*DATA EXTRACTS:*
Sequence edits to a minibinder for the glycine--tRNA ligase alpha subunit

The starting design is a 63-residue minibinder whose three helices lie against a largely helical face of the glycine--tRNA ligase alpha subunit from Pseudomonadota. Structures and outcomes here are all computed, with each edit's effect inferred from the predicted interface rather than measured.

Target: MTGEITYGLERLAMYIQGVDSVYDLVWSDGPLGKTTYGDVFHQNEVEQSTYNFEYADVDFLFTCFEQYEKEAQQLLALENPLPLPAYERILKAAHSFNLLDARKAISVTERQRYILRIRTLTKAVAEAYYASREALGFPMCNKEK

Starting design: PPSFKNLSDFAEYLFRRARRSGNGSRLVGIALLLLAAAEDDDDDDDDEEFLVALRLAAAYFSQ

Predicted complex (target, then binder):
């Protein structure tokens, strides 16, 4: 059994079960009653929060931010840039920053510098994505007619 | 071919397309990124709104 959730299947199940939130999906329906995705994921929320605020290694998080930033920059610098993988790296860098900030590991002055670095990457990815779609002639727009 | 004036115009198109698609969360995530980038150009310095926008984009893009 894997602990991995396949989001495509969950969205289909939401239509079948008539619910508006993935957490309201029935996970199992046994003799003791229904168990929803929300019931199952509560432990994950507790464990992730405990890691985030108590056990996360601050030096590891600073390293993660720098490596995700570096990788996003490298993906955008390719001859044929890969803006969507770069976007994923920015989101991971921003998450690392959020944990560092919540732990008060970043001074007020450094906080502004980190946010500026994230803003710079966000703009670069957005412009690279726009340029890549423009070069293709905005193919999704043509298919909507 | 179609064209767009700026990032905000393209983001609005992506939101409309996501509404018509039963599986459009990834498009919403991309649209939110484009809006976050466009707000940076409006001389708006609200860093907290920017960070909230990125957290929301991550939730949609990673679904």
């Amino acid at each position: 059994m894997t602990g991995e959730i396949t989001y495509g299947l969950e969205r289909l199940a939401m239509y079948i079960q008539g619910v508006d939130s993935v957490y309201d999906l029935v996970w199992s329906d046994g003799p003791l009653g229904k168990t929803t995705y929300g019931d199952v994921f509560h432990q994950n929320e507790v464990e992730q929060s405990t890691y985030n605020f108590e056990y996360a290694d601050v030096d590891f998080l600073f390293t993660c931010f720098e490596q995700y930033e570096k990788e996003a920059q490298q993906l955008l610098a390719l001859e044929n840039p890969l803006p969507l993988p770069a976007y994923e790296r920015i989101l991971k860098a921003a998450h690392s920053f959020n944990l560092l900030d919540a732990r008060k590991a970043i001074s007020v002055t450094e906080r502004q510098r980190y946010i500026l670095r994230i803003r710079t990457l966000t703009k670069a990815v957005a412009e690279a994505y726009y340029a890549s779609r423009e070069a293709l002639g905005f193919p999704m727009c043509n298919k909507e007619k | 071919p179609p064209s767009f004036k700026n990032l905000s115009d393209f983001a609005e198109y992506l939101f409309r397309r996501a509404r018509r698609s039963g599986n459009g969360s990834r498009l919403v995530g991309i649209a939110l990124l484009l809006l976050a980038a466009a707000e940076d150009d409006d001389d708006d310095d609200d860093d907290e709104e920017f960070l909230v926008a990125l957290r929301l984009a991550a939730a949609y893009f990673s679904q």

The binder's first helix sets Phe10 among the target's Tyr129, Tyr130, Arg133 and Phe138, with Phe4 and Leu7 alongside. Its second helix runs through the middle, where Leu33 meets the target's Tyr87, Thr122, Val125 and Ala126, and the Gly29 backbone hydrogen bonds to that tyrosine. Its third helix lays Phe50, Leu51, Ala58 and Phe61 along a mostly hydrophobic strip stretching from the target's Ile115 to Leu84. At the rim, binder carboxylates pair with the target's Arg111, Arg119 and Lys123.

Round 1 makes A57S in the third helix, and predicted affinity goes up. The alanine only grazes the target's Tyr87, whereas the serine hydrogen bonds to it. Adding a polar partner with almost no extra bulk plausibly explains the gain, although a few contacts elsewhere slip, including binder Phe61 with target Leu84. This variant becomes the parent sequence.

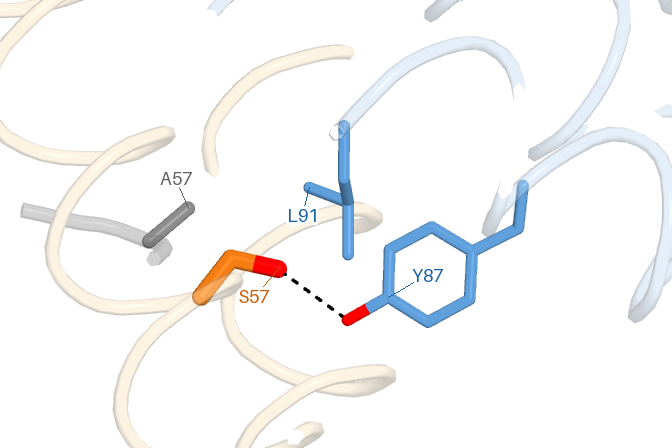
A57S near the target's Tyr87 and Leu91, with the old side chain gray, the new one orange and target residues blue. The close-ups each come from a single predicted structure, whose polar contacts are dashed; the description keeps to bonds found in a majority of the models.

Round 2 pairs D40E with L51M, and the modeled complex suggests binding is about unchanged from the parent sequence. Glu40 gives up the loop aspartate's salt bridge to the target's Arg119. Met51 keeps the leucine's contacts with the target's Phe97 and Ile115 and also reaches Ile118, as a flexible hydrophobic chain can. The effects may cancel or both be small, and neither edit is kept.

*TASK DIRECTIONS:*
From the listing above, copy all lines holding the word "design".

*FINISHED TASK:*
The starting design is a 63-residue minibinder whose three helices lie against a largely helical face of the glycine--tRNA ligase alpha subunit from Pseudomonadota. Structures and outcomes here are all computed, with each edit's effect inferred from the predicted interface rather than measured.
Starting design: PPSFKNLSDFAEYLFRRARRSGNGSRLVGIALLLLAAAEDDDDDDDDEEFLVALRLAAAYFSQ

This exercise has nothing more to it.